Even with this morning’s remarkable U-turn over plans to cut the 45p tax rate for the most affluent, there is little sign from Liz Truss that levelling up remains a core part of government policy and it is hard to dispel the sense that the tide has turned against a Johnsonian redistributive approach. This appears to be a new era of libertarian trickle-down economics.

Yesterday in Birmingham had started with Truss acknowledging that she could have done a better job of “laying the ground” for Kwasi Kwarteng’s shock fiscal statement on  September 23. The chancellor’s pledge to borrow more in order to cut taxes mainly for the wealthiest had spooked markets, undermined the pound and sent mortgage interest rates soaring.

Michael Gove, the former secretary of state for the Department of Levelling Up, Housing and Communities (DLUHC) then attacked the proposed £45bn of unfunded tax cuts for high earners, claiming they were “not Conservative” and appearing to threaten to vote against them in parliament.

As one of the key Tory ideologues behind levelling-up, Gove’s opposition would appear to underline the extent of the break we are now witnessing with recent government policy. And it surely played a significant part in prompting this morning’s dramatic U-turn. 

But despite this – and whether it was a case of wishful thinking or not was unclear – the rebuttals from government ministers came thick and fast. When asked whether the levelling-up agenda was “dead in the water”, Dehenna Davison, the recently appointed minister for levelling-up, could only respond by saying, “I hope not… There’s no way I’d take on the role if I didn’t think this was at the core what this government is going to do.”

Like Davison, Robert Buckland, the secretary of state for Wales, was adamant that levelling-up was still a government priority. “It has started,” he said, “and remains at the core of the government.”

When I asked him whether the £4.8bn released in the first round of levelling up funding was sufficient for the task of redressing decades of structural imbalance, he responded by telling me that “you’ve got to start somewhere”.

Investment zones and deregulation

Following a week of turmoil, the government had sought to take back the political agenda on Sunday morning with the announcement that it was encouraging formal applications from local authorities to set up new investment zones. These zones will seek to stimulate investment through tax incentives, and by removing “ineffective EU requirements, lengthy consultations with statutory bodies and onerous national and local policy rules”.

Seeking to hark back to happier times for the Tories, Buckland compared these to the enterprise zones which the Thatcher government had set up in the docklands of London, Liverpool and Cardiff in the 1980s, with varying degrees of success.

“I view investment zones as part of the levelling up agenda,” he said, before going on to argue that – far from representing a tilt towards libertarianism – the new initiative was a continuation of Boris Johnson’s interventionist approach.

“We make interventions where appropriate,” he said. “The idea that the government has come to preach trickle-down economics is for the birds.”

But elsewhere at the conference there were clear signs of concern about the wider implications of the investment zones. Former cabinet minister Theresa Villiers expressed concern about the “erosion of local decision-making in planning” and suggested that deregulation within investment zones could be “rolled out more broadly”.

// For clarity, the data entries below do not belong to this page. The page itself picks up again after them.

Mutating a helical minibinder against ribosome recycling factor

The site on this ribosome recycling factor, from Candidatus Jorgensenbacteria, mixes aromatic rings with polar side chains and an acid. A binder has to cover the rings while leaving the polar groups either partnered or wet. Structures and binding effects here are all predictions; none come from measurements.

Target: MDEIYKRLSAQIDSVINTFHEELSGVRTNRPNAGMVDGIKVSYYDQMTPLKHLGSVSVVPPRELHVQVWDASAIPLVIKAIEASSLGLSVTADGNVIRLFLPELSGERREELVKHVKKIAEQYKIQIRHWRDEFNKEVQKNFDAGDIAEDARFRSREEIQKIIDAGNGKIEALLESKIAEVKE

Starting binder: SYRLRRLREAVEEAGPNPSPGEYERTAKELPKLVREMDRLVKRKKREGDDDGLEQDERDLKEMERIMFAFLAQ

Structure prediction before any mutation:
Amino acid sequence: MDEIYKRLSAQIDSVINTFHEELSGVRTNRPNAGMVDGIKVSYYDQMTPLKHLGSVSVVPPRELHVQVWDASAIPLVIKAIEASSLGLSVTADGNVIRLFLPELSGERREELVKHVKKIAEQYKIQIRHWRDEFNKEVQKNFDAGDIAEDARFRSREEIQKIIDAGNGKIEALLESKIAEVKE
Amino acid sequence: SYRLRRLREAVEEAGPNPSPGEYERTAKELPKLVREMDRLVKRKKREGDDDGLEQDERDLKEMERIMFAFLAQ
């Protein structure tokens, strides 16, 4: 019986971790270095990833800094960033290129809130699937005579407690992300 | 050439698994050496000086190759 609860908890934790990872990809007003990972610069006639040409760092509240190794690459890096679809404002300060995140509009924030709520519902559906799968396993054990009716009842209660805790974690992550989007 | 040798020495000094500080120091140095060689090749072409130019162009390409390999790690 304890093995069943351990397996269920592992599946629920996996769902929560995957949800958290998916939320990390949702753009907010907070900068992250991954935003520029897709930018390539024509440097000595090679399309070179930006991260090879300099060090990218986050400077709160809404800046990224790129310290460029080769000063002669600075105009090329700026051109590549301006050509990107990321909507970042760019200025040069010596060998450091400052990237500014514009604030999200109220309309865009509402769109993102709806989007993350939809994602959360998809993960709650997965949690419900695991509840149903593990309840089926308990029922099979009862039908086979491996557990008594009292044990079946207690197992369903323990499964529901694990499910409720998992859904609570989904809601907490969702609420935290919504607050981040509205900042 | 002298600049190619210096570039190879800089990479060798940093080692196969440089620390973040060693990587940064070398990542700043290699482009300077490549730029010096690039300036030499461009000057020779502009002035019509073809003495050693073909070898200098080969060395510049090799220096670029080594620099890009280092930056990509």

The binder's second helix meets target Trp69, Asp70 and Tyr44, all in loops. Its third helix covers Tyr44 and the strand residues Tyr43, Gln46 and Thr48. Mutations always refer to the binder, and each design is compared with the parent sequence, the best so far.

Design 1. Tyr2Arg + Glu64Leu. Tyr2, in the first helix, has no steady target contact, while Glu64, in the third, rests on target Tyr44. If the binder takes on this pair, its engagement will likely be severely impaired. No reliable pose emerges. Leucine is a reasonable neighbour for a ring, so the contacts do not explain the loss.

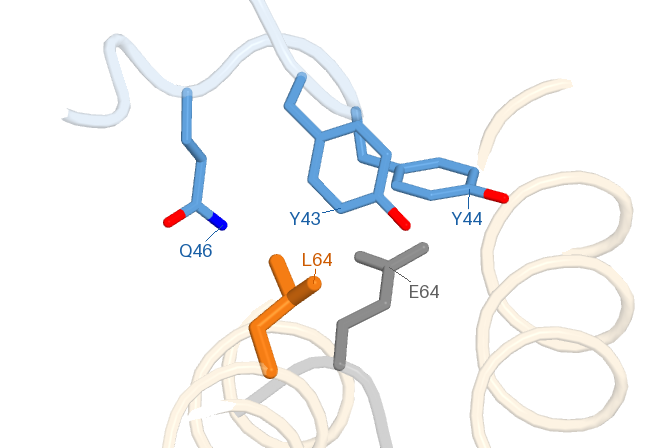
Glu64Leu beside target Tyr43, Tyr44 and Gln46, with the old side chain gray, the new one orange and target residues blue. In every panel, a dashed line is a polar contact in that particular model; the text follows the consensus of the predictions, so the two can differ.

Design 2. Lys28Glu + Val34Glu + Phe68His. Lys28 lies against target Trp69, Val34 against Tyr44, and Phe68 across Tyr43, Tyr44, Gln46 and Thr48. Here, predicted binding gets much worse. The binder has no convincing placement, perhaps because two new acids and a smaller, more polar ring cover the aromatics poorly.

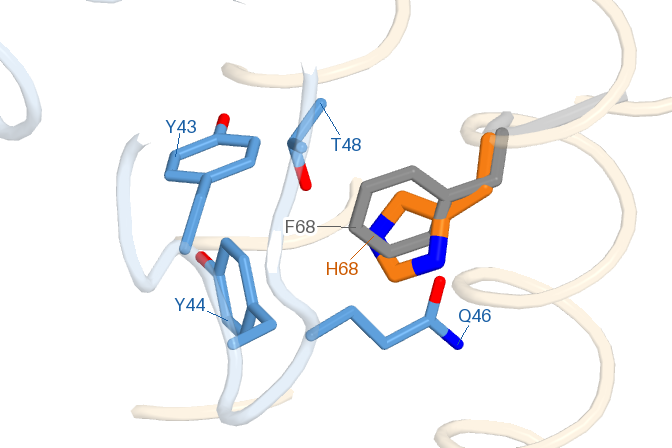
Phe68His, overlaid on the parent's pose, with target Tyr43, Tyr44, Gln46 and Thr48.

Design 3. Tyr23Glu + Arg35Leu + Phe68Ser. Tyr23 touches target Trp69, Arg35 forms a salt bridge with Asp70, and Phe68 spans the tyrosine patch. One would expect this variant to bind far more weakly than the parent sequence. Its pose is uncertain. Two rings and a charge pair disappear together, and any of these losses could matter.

David Thomas, CEO of Barratt Homes, said he did not want to see “investment zones being used to short-circuit environmental regulation”. Paul Brocklehurst, chair of the Land Promoters and Developers Federation, told me that he suspected the zones would see commitments to good design in the Levelling-up and Regeneration Bill cast aside in order to fast track development. “I expect design codes are going to go in investment zones,” he said.

Planning backlog

The government has declared that it is committed to a growth strategy. In recent years planning departments have seen an average of 43% cuts in resourcing. Given that developers and architects are constantly bemoaning the financial implications of massively delayed planning decisions, you might have thought this would have included a commitment to unlock the backlog in the wider planning system.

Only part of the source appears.